To understand how gases behave in a mixture, we must first examine their molecular weights. In our exercise, we see that the molecular weights of gases A and B are in the ratio 1:4. This means if the molecular weight of A is assumed to be a certain mass (let's say \( M \)), then the molecular weight of B would simply be four times that size (\( 4M \)).
This ratio is fundamental as it lays the groundwork for understanding how many moles of each gas would be present in a given weight. A higher molecular weight means fewer moles per unit weight because it takes more mass to make up a mole of the substance. It’s like comparing the weight of a golf ball to an exercise ball; the ratio indicates how much more massive one is relative to the other, which directly impacts how they behave in a mixture.

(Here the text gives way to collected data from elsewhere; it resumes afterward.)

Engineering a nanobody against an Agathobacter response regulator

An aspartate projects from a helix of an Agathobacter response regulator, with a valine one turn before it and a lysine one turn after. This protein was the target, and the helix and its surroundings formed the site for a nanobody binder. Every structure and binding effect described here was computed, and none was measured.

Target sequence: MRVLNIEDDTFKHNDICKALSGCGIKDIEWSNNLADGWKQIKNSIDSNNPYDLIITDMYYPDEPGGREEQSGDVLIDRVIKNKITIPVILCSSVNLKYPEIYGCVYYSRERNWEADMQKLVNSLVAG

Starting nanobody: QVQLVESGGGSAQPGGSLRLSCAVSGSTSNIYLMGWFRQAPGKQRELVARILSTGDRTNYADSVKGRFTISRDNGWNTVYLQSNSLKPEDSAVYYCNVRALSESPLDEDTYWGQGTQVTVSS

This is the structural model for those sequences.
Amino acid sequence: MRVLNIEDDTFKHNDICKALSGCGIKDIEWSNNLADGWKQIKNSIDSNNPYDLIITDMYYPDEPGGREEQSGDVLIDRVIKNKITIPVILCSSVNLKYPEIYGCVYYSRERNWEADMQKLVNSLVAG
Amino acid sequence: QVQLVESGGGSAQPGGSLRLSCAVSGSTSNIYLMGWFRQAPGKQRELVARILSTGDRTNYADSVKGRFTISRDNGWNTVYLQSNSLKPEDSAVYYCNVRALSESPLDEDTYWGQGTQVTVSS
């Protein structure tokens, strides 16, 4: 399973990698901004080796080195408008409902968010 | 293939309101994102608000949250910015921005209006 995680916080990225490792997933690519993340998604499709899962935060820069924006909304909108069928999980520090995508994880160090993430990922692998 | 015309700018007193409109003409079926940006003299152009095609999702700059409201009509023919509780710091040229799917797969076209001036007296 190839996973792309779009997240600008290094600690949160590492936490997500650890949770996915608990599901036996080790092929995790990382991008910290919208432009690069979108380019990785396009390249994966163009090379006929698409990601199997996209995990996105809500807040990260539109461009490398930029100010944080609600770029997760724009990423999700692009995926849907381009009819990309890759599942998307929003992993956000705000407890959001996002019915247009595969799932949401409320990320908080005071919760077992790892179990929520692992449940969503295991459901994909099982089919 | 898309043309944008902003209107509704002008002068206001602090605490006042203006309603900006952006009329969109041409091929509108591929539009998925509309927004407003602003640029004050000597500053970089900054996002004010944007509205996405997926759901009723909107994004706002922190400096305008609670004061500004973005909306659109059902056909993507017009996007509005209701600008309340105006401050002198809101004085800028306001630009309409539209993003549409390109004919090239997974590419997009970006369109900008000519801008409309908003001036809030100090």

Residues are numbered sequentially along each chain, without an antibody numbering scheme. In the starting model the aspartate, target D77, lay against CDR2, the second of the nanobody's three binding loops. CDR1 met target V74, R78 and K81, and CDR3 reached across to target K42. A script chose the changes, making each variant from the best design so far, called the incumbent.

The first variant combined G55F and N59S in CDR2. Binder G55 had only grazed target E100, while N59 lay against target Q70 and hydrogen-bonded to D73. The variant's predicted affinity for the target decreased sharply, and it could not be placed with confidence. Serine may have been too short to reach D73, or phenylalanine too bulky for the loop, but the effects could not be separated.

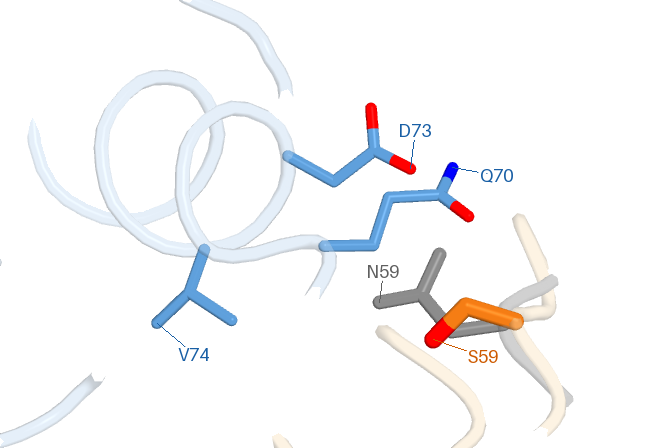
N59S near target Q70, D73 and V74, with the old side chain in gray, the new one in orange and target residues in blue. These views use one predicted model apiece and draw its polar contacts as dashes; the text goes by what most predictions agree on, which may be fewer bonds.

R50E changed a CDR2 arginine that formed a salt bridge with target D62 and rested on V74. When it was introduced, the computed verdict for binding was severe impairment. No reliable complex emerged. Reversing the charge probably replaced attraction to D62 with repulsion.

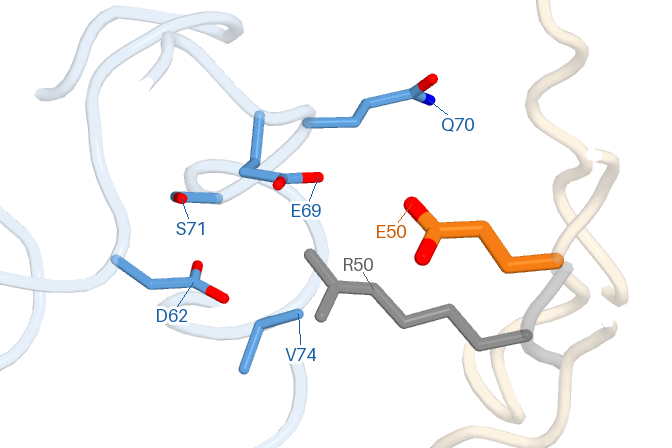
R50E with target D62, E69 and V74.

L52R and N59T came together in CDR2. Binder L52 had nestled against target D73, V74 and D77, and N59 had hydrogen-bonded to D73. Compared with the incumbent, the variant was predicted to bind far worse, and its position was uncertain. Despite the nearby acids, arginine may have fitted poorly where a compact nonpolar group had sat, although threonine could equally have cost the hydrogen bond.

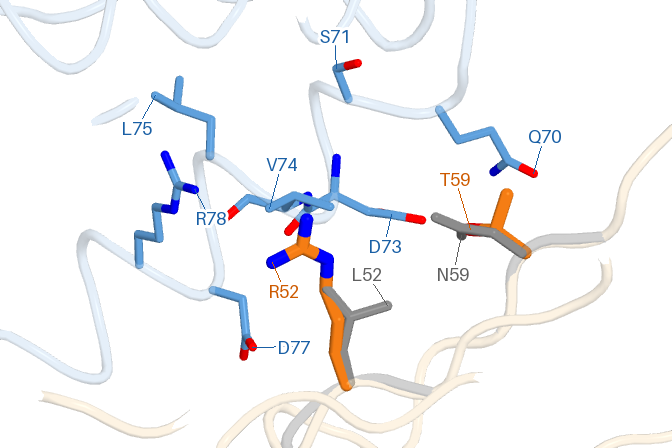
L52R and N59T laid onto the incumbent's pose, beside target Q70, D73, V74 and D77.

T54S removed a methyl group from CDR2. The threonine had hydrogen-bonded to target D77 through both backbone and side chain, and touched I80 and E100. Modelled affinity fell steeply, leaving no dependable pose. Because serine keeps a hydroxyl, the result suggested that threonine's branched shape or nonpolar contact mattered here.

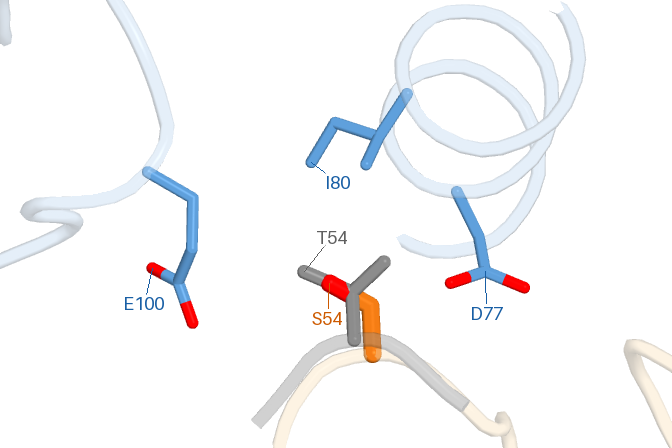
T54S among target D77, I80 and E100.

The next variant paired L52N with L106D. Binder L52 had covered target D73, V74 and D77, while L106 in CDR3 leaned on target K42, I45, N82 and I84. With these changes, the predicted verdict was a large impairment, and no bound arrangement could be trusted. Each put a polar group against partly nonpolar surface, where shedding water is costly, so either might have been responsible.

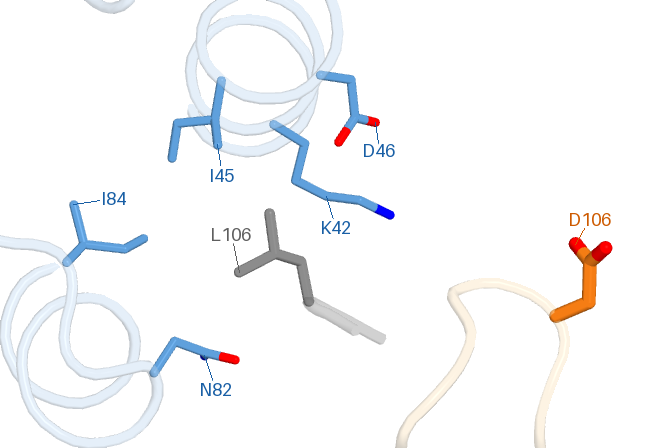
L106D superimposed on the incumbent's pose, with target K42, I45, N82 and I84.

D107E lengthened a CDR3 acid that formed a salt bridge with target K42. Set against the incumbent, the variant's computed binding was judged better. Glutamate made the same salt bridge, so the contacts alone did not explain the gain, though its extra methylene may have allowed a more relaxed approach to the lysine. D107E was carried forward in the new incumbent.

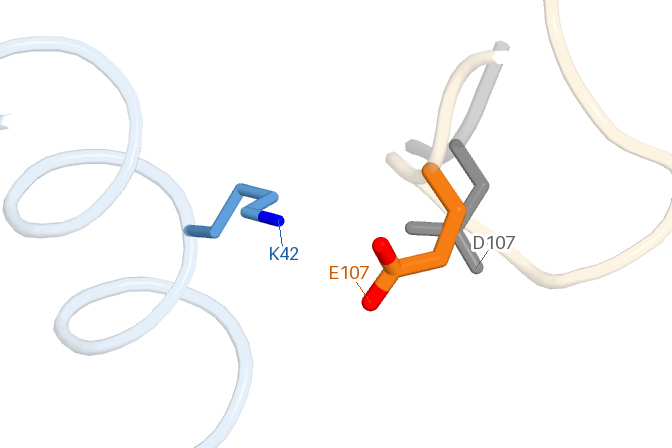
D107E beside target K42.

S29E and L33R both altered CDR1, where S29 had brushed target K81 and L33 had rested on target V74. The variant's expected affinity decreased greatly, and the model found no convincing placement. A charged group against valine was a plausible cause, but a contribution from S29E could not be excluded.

Mole fraction is a way of expressing the concentration of a gas in a mixture. It is calculated as the ratio of the number of moles of a particular gas to the total number of moles of all gases present.In our example, gases A and B are added in equal weights. For gas B, with a molecular weight four times that of A, fewer moles are present for the same weight. Specifically, the number of moles of B is \( \frac{x}{4M} \), where \(x\) is the weight in grams. The total number of moles in the mixture is the sum of moles of A and B, calculated as \( \frac{5x}{4M} \). Thus, the mole fraction of B, \( X_B \), becomes \( \frac{1}{5} \). Understanding mole fractions is crucial because they influence how each component of a gas mixture behaves under various conditions.

Partial pressure refers to the pressure exerted by a single type of gas in a mixture of gases. It is determined by the mole fraction of the gas multiplied by the total pressure of the mixture.In our scenario, we want to find the partial pressure of gas B. Given that the mole fraction \( X_B \) is \( \frac{1}{5} \) and the total pressure is \( P \), the partial pressure of B, \( P_B \), is calculated using the formula: \[ P_B = X_B \times P = \frac{1}{5} \times P = \frac{P}{5}. \]This calculation tells us how much of the total pressure is contributed by gas B. Partial pressures are vital in understanding phenomena such as diffusion and reaction rates in gaseous mixtures.

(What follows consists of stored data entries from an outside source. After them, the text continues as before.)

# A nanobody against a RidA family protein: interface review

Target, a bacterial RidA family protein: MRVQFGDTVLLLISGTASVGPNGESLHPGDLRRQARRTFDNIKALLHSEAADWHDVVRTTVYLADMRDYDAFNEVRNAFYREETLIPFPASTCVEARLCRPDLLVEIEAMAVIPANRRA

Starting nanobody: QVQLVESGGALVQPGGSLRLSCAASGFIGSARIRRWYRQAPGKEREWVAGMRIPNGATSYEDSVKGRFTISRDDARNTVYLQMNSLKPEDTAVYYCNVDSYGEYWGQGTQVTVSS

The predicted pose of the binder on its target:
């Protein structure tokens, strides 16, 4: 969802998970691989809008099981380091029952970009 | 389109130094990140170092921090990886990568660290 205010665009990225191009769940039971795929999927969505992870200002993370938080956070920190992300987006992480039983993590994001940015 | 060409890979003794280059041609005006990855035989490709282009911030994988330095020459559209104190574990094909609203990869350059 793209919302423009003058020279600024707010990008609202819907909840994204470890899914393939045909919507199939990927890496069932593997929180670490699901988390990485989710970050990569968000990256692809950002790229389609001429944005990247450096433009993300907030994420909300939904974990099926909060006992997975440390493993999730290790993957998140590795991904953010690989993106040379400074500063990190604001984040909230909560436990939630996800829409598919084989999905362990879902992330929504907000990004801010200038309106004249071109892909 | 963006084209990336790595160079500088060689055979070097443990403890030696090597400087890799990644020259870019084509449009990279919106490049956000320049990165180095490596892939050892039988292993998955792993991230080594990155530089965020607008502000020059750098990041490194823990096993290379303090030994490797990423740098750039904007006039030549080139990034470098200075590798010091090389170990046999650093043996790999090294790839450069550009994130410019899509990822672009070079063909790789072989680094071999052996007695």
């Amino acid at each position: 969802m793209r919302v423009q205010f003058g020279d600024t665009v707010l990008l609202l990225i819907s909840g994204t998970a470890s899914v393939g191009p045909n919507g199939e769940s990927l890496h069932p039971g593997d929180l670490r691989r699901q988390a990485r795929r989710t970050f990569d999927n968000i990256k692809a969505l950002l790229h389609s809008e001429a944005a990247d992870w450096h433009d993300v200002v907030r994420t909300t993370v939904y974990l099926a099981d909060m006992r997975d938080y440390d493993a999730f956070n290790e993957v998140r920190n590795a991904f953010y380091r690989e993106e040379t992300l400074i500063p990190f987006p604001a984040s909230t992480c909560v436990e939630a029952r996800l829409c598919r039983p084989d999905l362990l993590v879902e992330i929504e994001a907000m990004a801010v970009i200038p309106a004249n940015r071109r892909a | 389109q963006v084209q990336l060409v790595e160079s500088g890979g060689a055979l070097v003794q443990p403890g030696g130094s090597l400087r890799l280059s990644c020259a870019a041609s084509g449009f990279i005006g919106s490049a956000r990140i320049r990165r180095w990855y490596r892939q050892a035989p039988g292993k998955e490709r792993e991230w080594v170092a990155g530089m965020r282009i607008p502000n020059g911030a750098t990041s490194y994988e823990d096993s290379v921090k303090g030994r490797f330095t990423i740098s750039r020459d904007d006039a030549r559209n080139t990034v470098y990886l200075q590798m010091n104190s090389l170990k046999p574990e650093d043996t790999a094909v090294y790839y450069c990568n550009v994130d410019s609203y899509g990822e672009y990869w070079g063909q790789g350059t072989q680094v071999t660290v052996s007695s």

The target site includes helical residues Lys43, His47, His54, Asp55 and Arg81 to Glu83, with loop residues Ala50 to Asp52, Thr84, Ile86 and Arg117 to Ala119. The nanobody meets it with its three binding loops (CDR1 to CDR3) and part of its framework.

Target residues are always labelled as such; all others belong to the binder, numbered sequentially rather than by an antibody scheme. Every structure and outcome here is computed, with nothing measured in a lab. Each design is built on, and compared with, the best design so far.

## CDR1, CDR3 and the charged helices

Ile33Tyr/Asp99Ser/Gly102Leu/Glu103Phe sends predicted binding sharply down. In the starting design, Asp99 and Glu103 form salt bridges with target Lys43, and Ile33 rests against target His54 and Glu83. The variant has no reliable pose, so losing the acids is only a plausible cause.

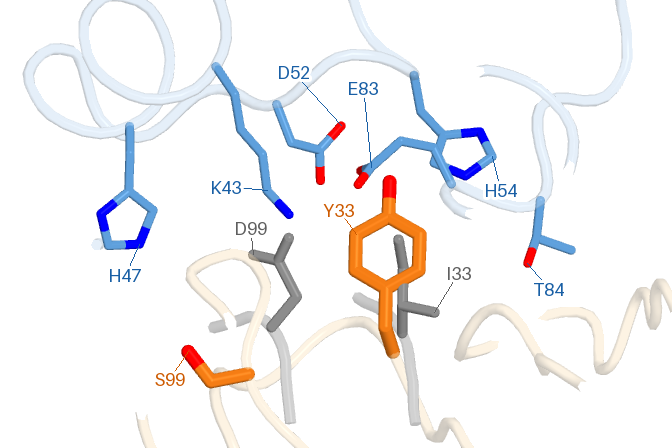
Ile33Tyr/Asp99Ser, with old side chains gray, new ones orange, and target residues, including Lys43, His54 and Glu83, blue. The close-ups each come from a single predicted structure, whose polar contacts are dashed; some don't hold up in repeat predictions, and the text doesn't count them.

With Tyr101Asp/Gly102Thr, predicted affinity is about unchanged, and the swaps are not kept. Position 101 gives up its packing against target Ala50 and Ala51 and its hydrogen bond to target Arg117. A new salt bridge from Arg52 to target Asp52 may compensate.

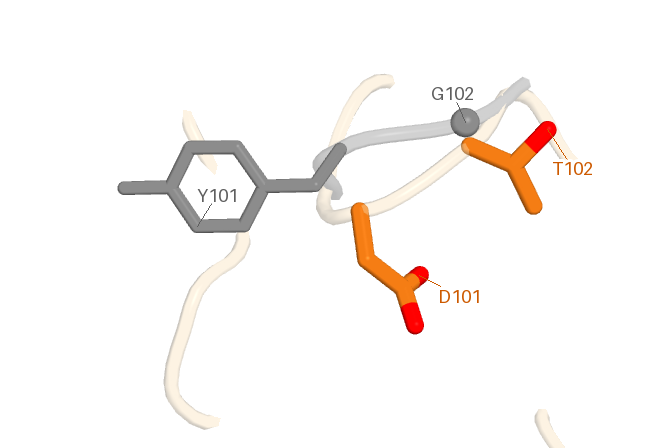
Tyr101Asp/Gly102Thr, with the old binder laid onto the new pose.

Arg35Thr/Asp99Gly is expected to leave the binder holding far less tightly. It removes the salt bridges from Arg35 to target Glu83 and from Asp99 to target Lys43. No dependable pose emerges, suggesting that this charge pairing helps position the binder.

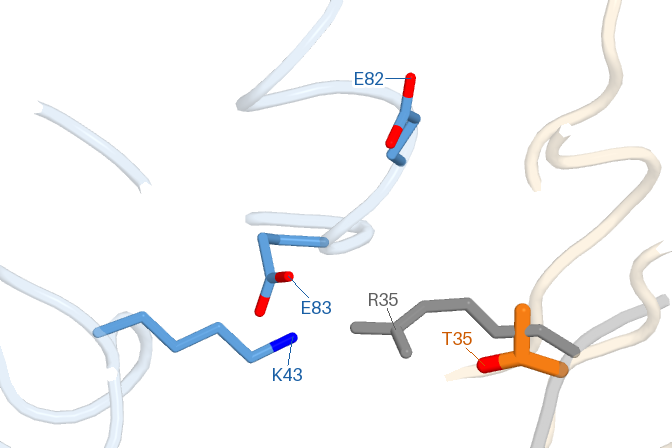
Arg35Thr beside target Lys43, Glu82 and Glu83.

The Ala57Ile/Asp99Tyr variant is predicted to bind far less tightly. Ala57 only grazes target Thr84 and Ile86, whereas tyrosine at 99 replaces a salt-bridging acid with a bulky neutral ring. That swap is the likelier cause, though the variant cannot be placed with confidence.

Calculating properties of gas mixtures involves assembling various aspects that include molecular weight ratios, moles, and partial pressures. In the exercise, we start with the molecular weights and move through a calculation process that considers equal weights to derive moles. We assessed the total moles present in terms of the known ratio, leading to a straightforward calculation for the mole fraction of each gas. From there, using the Ideal Gas Law and our understanding of partial pressures, we were able to determine the partial pressure contributions of each gas.

• Molecular weights provide insight into how much of a gas is present per given weight.
• Mole fractions help understand the composition of the gas mixture.
• Partial pressures determine how each component affects total system pressure.

This holistic approach enables us to predict and manipulate conditions in gas mixtures accurately, catering to various scientific and industrial applications.